Düşüncelere dalarken evin önüne geldiğimi bile farketmemiştim. Kapıyı yorgun bir halde çalmaya başladım. Kapının açılmasıyla annemin "hoşgeldin" demesi aynı anda olmuştu. Bende "hoşbuldum" deyip kendimi odama atmak için sabırsızlanıyordum. Annemin bana "aç mısın?" Demesiyle duraksadım ve "hayır" deyip odama yürümeye devam ettim. Kapıyı kapatıp üzerimi değiştirirmeye başladığımda aynadan kendimi gördüm. Yaklaştım ve kendimi incelemeye, kafamı bir sağa bir sola çevirerek yan profilime bakmaya başladım.

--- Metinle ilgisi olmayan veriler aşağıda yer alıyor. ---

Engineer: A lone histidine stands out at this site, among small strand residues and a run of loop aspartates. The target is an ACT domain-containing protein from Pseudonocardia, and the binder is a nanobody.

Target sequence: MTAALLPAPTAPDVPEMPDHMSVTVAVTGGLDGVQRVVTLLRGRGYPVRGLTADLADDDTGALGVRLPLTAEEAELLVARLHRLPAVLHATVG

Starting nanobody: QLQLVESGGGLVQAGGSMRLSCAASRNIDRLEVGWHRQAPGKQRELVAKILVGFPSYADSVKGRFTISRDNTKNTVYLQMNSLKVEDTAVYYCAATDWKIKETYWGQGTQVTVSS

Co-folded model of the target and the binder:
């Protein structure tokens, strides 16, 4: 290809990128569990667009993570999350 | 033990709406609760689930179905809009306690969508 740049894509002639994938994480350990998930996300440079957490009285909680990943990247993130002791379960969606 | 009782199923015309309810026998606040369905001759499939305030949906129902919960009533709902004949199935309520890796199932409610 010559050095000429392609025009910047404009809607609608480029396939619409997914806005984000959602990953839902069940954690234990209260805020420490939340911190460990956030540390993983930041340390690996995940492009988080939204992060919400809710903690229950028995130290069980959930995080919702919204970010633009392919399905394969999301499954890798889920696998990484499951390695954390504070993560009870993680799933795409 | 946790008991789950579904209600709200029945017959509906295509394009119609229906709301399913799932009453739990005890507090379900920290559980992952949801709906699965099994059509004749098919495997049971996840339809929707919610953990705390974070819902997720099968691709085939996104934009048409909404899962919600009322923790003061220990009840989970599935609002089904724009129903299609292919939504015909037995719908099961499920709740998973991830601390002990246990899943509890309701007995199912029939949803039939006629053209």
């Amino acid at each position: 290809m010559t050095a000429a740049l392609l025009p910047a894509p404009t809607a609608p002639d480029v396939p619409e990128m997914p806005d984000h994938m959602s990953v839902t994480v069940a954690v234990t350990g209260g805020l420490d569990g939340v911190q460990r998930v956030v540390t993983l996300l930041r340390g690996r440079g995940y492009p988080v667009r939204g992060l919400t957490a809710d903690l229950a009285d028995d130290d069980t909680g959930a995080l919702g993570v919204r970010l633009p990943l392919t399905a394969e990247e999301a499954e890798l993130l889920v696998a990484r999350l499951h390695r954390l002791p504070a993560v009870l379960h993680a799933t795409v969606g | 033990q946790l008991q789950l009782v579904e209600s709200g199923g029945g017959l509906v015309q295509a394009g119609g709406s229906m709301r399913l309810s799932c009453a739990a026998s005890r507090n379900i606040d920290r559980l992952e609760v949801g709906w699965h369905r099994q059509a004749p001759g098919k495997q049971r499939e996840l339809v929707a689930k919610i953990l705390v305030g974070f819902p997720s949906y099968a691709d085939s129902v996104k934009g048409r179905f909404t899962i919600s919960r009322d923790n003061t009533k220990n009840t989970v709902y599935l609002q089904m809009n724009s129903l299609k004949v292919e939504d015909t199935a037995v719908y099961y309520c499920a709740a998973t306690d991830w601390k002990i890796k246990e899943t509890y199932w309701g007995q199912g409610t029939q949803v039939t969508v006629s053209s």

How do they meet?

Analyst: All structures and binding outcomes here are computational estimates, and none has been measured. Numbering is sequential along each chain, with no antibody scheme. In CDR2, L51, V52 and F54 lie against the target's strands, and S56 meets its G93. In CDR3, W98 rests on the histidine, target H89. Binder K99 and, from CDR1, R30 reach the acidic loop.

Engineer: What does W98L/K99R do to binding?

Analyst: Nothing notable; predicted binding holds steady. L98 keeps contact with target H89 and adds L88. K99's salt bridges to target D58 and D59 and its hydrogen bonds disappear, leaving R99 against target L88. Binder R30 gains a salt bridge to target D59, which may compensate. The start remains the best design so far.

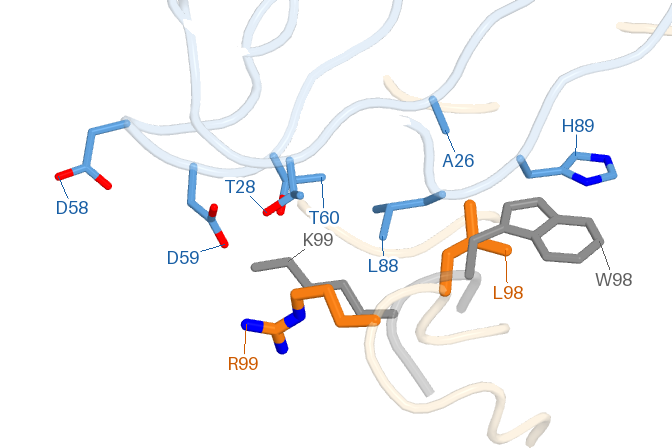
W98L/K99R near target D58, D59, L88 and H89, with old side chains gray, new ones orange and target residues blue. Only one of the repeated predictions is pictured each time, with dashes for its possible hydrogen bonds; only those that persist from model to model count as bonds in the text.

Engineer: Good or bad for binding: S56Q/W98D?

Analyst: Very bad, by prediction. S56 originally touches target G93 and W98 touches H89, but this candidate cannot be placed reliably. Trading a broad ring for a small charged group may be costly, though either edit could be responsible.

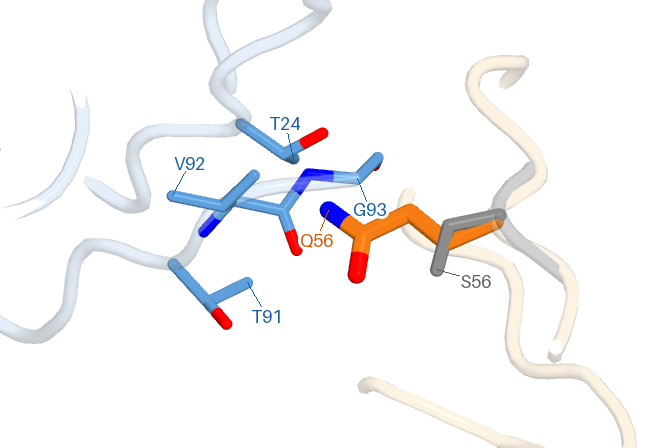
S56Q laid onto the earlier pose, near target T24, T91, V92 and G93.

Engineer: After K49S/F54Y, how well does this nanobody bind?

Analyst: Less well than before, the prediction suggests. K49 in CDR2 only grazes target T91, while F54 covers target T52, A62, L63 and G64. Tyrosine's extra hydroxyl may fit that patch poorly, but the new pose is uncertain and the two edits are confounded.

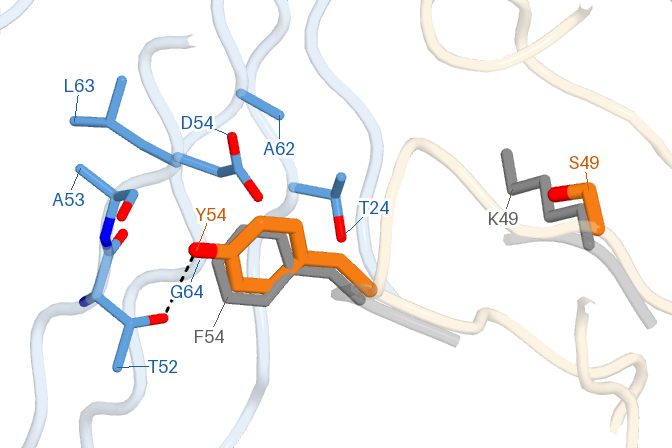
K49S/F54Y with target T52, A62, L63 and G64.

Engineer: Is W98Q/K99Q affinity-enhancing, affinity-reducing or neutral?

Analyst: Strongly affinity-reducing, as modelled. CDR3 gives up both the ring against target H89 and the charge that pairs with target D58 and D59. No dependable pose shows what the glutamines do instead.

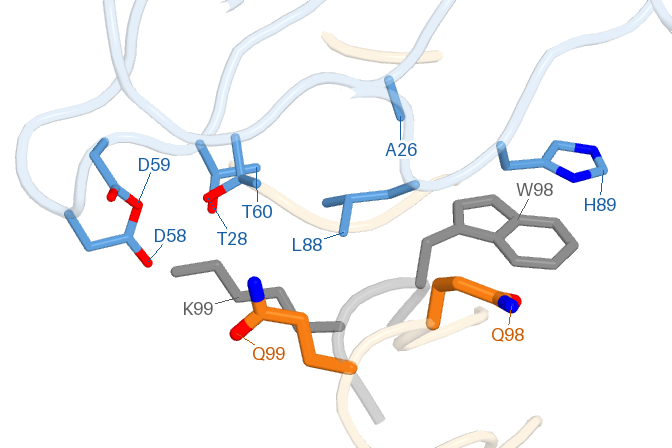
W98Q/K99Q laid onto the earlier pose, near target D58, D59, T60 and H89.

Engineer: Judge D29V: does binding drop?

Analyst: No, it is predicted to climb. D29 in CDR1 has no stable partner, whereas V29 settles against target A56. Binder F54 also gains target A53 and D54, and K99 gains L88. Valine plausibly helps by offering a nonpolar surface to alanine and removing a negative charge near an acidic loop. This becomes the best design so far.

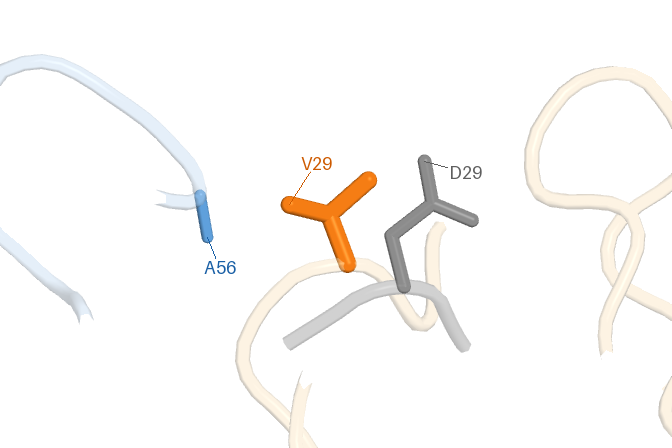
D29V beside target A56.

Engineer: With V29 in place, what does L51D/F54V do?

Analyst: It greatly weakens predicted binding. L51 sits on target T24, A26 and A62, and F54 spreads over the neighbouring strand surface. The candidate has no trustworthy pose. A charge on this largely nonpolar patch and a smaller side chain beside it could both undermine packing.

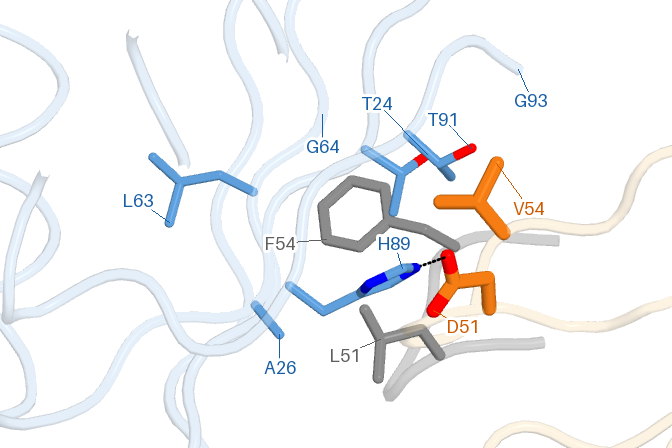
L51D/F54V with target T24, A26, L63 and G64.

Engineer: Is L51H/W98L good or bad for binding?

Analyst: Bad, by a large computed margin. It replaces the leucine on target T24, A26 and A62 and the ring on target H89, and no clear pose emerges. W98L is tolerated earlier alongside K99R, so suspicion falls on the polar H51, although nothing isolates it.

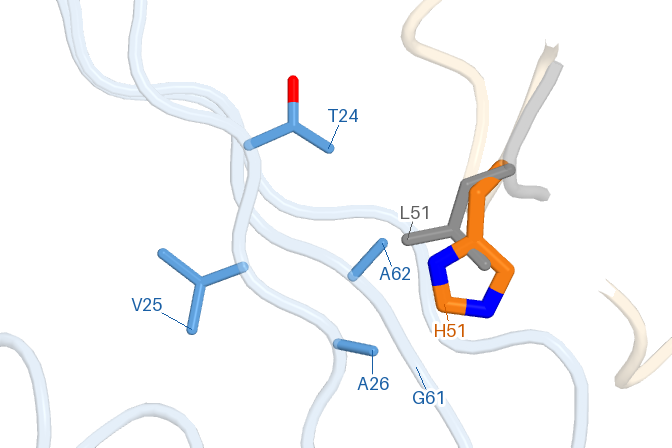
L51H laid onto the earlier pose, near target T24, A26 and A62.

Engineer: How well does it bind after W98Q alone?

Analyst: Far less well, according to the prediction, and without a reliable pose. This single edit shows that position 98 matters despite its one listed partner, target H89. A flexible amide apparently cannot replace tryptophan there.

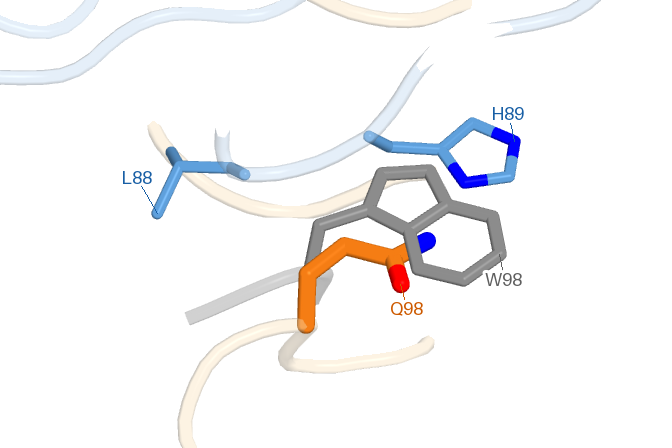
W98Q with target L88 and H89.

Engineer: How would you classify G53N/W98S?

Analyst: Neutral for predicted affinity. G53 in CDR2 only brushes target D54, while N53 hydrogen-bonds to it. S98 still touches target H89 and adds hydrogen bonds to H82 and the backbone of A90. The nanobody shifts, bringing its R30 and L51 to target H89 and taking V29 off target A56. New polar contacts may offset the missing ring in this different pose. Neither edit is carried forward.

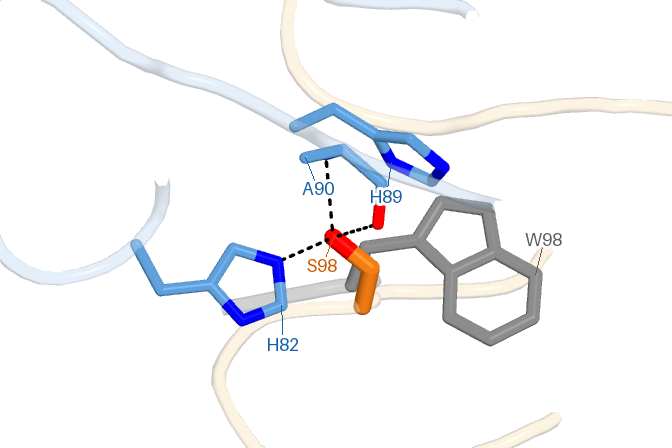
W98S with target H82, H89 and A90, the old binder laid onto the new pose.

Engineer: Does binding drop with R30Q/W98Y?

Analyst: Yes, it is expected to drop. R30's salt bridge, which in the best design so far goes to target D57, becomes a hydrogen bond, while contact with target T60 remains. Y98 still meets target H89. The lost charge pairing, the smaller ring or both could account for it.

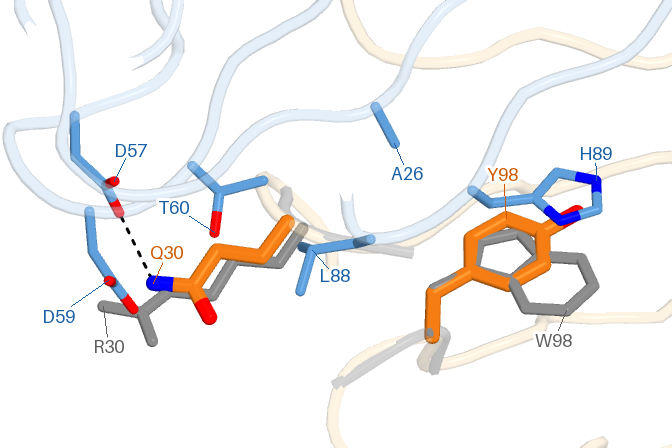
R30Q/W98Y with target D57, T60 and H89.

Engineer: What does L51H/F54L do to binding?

"Ulan ne yere bakan yürek yakanmışım bee" deyip güldüm. Aslında öyle Sarı saçlı, mavi gözlü, kıyafetini yırtacak cinsten kasları olan cool çocuklar gibi değildim. Kara saçlı, kara gözlü ama beyaz tenliydim. Sıradan biriyim, pek bi marifeti olmayanlardan yani. Bir kız benim gibi birinde ne bulmuş olabilir diye kendime soruyordum. Bir cevap bulmaya çalışırken üşüdüğümü farkedip üzerime bir kazak geçirdim. Cemrenin dediği kız kim olabilir diye sorguladım ama daha sınıfın önemli bir kısmını tanımıyordum bile. O sırada aklıma bişey geldi. Tabi yaa bunu ben neden daha önce düşünemedim ki..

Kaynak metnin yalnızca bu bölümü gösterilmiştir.